I think Orson needs to get out of Utah a bit more often.

As Card states in the afterword of Empire, which Rock8Man linked earlier in the thread:

http://www.hatrack.com/osc/articles/empire_afterword.shtml

That statement leaves open the particulars of where the political bent of the story originated, but since Card insists there isn’t one, in spite of the fact that there obviously is, that is necessarily the case. Based on the available facts, I’m less inclined to give Chair the benefit of the doubt.

He’s already been paid, so buying Shadow Complex is not going to make him any richer or help fund his super secret anti-gay army any further than it already has been.

I do not want to support their endeavor in any way, shape or form.

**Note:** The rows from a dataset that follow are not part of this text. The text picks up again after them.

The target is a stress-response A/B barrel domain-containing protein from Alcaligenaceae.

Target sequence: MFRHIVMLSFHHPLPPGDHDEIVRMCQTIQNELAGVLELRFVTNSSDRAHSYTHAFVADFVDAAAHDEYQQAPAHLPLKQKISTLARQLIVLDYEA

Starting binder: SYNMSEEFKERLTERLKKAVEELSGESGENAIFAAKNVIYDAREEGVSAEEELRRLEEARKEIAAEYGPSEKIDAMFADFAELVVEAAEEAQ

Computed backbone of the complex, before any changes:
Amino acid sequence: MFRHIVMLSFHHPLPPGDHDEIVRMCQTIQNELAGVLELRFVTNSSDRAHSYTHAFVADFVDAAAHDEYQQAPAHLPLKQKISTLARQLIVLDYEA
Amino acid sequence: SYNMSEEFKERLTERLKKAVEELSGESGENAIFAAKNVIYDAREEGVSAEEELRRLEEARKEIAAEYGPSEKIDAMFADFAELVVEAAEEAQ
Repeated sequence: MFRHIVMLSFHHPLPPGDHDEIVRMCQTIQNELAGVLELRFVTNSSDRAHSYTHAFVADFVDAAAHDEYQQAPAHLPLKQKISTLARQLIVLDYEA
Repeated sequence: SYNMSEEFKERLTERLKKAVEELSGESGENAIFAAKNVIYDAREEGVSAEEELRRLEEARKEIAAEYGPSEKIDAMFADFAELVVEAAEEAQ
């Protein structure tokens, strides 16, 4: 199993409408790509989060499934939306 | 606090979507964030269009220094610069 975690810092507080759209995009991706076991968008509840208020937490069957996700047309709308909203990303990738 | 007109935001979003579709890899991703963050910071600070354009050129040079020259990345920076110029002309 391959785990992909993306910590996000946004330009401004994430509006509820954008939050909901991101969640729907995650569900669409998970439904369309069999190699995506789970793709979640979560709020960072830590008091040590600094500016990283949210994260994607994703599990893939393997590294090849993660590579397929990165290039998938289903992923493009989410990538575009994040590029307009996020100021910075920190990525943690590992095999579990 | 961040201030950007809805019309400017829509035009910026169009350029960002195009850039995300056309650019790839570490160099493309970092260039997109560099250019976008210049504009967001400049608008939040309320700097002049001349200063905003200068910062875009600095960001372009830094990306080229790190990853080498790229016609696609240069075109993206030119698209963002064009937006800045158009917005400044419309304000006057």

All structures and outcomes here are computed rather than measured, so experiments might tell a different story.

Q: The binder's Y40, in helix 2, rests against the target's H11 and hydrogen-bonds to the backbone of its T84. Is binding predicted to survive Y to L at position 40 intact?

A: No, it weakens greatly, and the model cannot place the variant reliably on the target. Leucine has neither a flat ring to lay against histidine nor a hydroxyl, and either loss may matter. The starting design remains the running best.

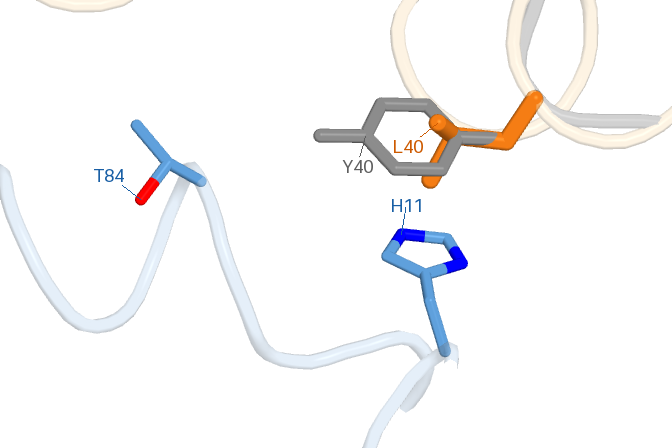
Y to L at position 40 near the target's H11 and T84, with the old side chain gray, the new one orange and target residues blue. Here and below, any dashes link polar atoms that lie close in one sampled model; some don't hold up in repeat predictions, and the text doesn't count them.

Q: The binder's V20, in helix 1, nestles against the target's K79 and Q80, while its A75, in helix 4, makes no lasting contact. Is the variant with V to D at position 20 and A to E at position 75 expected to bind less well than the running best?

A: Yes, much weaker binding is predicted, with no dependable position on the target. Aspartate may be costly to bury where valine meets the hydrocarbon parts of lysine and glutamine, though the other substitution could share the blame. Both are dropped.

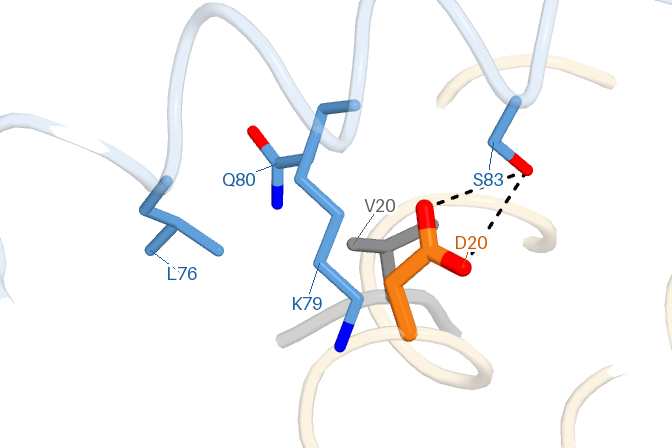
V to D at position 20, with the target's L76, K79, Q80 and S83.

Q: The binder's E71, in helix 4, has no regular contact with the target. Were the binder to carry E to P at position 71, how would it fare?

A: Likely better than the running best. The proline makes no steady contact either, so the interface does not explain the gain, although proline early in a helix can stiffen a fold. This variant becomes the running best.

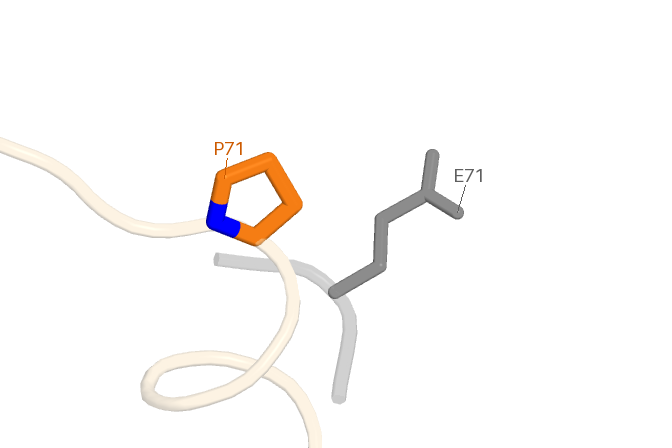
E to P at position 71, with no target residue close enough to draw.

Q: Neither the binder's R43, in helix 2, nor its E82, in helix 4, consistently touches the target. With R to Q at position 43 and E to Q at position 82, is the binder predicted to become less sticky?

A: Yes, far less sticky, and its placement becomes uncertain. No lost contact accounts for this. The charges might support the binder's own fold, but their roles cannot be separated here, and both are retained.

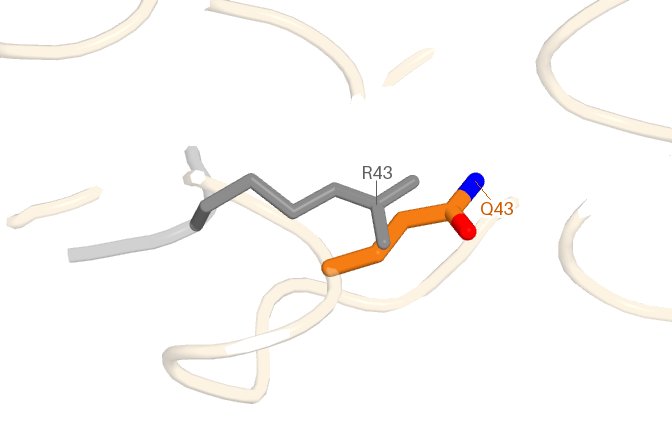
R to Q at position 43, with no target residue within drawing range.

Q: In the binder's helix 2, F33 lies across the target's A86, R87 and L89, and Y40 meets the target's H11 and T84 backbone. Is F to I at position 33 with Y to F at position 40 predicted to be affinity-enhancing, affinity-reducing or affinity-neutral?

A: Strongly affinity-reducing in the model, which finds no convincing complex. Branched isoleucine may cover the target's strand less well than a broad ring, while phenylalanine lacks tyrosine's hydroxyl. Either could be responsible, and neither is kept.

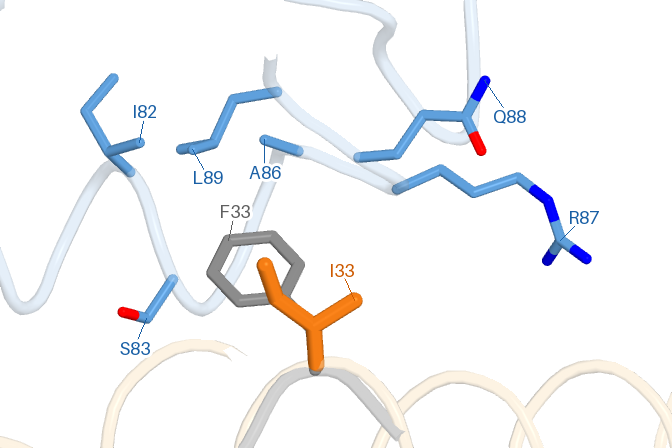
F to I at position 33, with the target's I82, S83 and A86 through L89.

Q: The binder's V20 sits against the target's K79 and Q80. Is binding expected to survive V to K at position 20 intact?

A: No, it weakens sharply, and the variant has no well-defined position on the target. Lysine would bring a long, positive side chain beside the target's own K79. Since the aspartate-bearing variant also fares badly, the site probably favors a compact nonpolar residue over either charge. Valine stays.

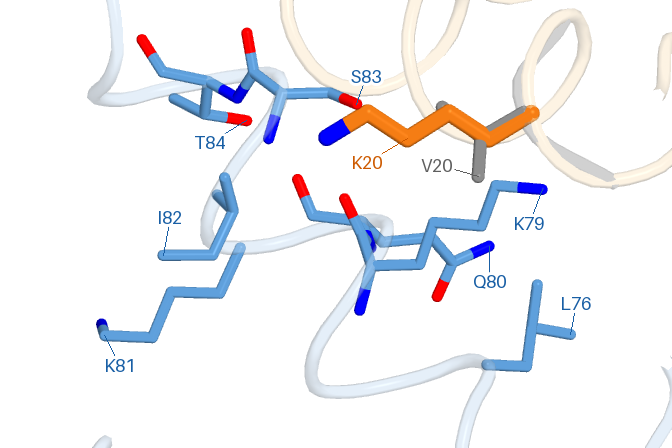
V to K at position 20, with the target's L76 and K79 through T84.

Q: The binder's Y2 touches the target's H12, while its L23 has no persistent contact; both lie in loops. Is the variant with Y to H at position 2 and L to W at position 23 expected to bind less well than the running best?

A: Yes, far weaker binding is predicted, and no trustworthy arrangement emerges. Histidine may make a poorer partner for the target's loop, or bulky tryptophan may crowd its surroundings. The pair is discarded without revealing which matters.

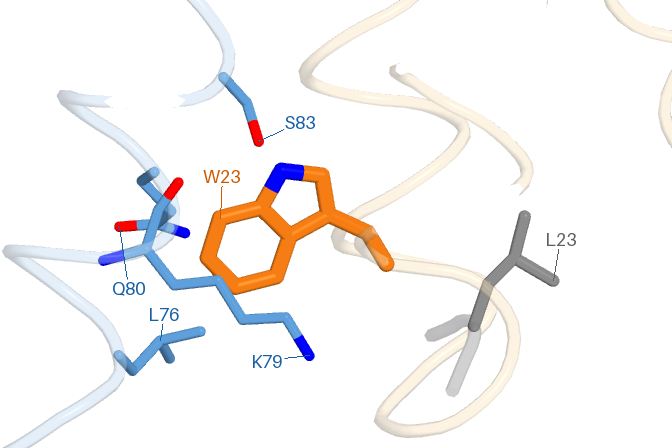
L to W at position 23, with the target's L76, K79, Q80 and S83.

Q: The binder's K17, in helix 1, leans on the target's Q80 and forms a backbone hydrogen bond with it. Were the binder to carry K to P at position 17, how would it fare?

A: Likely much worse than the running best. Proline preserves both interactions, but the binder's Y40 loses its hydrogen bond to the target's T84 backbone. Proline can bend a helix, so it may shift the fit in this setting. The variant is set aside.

I note you skipped over my questions about Epic Games. Mark Rein and Cliff Bleszinski are not homophobes, and I have a hard time believing they’d support this game as much as they have if OSC’s politics were such a large component of the project.

I am unconcerned about Epic, because I do not buy their games in any event (not for political reasons, I just don’t think their games are very good). I think they may have made a poor choice in this instance, but that’s their business, not mine. I have no interest in speculating about their personal views of homosexuality, etc.

I think Orson needs to get out of Utah a bit more often.

I knew his wife’s parents growing up, and back then he hadn’t lived in Utah for a long time, and I’m fairly certain he still doesn’t.

From what I remember from one of his books, I think he said he lived in North Carolina. But it could have been South Carolina. I get those two mixed up in my head all the time.